Thor met them at the bend of the hallway. “Lobby’s compromised. We go down the corridor, out the far door, hit the lot.”
“I’ll take one SUV,” Kawan said. “Me, Jupiter, Specs, and Lark.”
“I’ll drive the other with everyone else. Comms in.” Thor tapped his ear. “Let’s move.”
They crept down the hallway in silence, the air thick with adrenaline.
Lark was behind him, breathing steady, movements smooth. She was in mission mode now—controlled, precise. It was the glue that held her together. The thing that had given her what her childhood had stolen.
Value.
Only, he wanted her to see that there was so much more to life than slinking in and out of danger.
Gunfire cracked just as they hit the exit door.
Kawan shoved it open and pushed Lark through first, followed by Specs and Jupiter. The parking lot exploded into chaos—rounds pinged off concrete, and a car alarm blared.
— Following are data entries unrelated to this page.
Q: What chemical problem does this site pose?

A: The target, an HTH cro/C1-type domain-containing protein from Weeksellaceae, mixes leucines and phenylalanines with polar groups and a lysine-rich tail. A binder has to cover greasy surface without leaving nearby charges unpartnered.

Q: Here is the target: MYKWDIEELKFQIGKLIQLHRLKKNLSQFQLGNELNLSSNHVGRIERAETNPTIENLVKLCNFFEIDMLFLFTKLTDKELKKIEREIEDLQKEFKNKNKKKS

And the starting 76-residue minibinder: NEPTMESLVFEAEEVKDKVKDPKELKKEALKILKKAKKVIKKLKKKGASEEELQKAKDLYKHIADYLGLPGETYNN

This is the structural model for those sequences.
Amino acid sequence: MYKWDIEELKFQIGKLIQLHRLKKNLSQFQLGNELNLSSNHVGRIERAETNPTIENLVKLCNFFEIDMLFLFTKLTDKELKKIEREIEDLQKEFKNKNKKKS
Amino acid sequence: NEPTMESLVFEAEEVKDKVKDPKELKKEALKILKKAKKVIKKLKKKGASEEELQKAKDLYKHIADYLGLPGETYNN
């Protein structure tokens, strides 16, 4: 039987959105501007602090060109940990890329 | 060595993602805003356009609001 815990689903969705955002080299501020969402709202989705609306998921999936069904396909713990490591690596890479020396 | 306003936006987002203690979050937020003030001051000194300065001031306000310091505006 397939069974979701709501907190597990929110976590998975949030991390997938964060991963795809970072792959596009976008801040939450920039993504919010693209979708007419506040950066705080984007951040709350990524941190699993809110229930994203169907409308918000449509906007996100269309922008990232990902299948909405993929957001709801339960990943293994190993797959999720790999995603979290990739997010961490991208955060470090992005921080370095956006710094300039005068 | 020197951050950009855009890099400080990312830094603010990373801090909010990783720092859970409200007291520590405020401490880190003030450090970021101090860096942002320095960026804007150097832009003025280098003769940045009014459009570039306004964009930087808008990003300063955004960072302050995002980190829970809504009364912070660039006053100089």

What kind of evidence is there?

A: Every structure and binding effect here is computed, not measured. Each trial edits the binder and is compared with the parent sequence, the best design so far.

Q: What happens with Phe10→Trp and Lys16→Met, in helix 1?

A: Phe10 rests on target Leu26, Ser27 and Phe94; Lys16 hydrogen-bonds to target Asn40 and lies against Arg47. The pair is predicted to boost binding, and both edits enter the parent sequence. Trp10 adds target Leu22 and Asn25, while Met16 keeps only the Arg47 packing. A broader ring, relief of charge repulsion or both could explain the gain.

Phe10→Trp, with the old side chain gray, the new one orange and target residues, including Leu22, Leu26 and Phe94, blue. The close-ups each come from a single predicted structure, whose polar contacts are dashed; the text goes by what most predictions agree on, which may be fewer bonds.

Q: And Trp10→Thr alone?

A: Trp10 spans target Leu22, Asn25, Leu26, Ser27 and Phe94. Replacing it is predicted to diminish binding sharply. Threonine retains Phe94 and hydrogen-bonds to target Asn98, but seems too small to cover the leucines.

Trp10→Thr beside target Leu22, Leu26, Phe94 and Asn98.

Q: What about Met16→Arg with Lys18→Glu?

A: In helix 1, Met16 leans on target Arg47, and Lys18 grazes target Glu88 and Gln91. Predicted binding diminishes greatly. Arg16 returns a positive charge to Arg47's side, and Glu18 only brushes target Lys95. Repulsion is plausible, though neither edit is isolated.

“Go, go, go!” Thor barked from the other side.
Kawan shifted, his boots hitting the hard blacktop as he limped along, arm raised, returning fire as he dived behind a dumpster, laying cover as Jupiter threw open the SUV door.
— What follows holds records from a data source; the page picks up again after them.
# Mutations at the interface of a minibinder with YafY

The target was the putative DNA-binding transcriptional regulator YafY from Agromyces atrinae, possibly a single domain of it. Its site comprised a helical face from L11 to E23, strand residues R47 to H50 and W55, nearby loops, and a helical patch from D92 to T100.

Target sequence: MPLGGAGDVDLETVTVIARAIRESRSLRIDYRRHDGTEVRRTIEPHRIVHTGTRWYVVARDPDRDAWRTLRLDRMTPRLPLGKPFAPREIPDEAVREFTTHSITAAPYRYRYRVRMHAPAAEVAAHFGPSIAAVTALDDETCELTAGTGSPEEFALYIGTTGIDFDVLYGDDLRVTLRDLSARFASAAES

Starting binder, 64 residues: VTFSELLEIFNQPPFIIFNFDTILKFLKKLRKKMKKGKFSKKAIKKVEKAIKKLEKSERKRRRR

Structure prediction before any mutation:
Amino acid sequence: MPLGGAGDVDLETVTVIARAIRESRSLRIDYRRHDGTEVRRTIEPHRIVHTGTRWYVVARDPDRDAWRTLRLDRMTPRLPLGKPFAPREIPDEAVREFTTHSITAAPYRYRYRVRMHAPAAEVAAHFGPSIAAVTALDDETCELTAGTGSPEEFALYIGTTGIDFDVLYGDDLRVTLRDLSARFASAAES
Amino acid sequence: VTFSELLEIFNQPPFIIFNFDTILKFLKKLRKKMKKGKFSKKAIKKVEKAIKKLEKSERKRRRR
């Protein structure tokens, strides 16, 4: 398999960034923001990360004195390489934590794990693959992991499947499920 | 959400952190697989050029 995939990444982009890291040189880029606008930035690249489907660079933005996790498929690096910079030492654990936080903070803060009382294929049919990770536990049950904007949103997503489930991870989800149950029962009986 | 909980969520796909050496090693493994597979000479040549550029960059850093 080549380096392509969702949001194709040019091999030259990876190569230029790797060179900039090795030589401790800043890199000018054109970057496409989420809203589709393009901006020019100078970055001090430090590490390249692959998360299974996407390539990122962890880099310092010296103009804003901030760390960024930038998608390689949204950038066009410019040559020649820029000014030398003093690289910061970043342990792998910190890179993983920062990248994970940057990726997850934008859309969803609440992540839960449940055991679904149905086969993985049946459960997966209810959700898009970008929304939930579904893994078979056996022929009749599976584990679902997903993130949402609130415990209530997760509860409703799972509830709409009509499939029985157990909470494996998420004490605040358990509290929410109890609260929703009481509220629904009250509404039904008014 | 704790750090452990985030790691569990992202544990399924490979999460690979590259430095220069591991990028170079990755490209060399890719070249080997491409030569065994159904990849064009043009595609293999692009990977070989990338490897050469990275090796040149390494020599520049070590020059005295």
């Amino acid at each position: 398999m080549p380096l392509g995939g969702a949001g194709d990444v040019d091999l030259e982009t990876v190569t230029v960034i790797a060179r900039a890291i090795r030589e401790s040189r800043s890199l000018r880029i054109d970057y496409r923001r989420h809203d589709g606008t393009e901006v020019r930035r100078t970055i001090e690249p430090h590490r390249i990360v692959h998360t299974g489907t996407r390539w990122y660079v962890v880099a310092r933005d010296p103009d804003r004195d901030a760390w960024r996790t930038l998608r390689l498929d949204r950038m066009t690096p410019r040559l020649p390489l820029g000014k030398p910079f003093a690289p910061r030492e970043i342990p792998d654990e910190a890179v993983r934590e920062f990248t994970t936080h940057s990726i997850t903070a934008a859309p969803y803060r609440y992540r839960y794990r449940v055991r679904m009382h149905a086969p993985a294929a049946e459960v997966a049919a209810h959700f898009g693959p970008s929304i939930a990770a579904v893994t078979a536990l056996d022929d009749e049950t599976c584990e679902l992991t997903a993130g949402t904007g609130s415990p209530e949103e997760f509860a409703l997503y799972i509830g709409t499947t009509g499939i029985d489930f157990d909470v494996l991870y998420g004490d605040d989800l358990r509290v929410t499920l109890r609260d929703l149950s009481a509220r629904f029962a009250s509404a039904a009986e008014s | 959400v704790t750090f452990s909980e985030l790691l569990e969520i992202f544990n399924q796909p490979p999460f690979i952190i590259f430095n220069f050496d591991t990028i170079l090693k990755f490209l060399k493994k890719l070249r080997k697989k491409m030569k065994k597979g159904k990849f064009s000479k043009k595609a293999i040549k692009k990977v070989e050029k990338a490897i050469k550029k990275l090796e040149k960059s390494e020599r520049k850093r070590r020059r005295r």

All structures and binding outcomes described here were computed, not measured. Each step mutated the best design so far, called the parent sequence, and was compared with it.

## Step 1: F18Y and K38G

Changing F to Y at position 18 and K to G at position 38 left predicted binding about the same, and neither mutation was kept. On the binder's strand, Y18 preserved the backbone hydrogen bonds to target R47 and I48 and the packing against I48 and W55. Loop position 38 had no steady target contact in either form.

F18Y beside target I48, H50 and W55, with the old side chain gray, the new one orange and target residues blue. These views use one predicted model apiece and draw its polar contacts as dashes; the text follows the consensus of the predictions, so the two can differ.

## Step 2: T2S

Kawan continued to unload a few more rounds.
“Let’s go,” Jupiter called. “I’ve got your six.”
Adrenaline spiking, Kawan raced toward the open driver’s side of the SUV. He jumped in, pulled the door closed, rammed the gear shift into drive, and peeled out, tires screaming as he fishtailed onto the main road.
Through the rearview, he saw the other SUV lurch into motion behind them. Thor, Leif, Sloan, and Moose were locked and loaded. He tapped his earpiece. “Everyone okay back there?”
“Living the dream,” Thor’s voice crackled through the comms.
More gunfire.
Bullets whizzed past the car. A couple hit the metal as Kawan did his best to zig-zag down the road.
A blacked-out sedan tailed them, inching a little too close for comfort, handling both the speed and the road with the kind of practiced ease that made Kawan more than uncomfortable.
“Two miles,” Specs said, fingers flying across her laptop. “We’ve got a turnoff that leads to a back road. If we take it, we can double back and lose them.”
“I’ve got a better idea,” Jupiter said. “Take the turn off, and then I’m gonna light up the sky.”
“Copy that,” Kawan muttered. “Thor, tuck in tight behind me.”
Lark twisted in the seat beside him, watching the road. “They’re gaining.”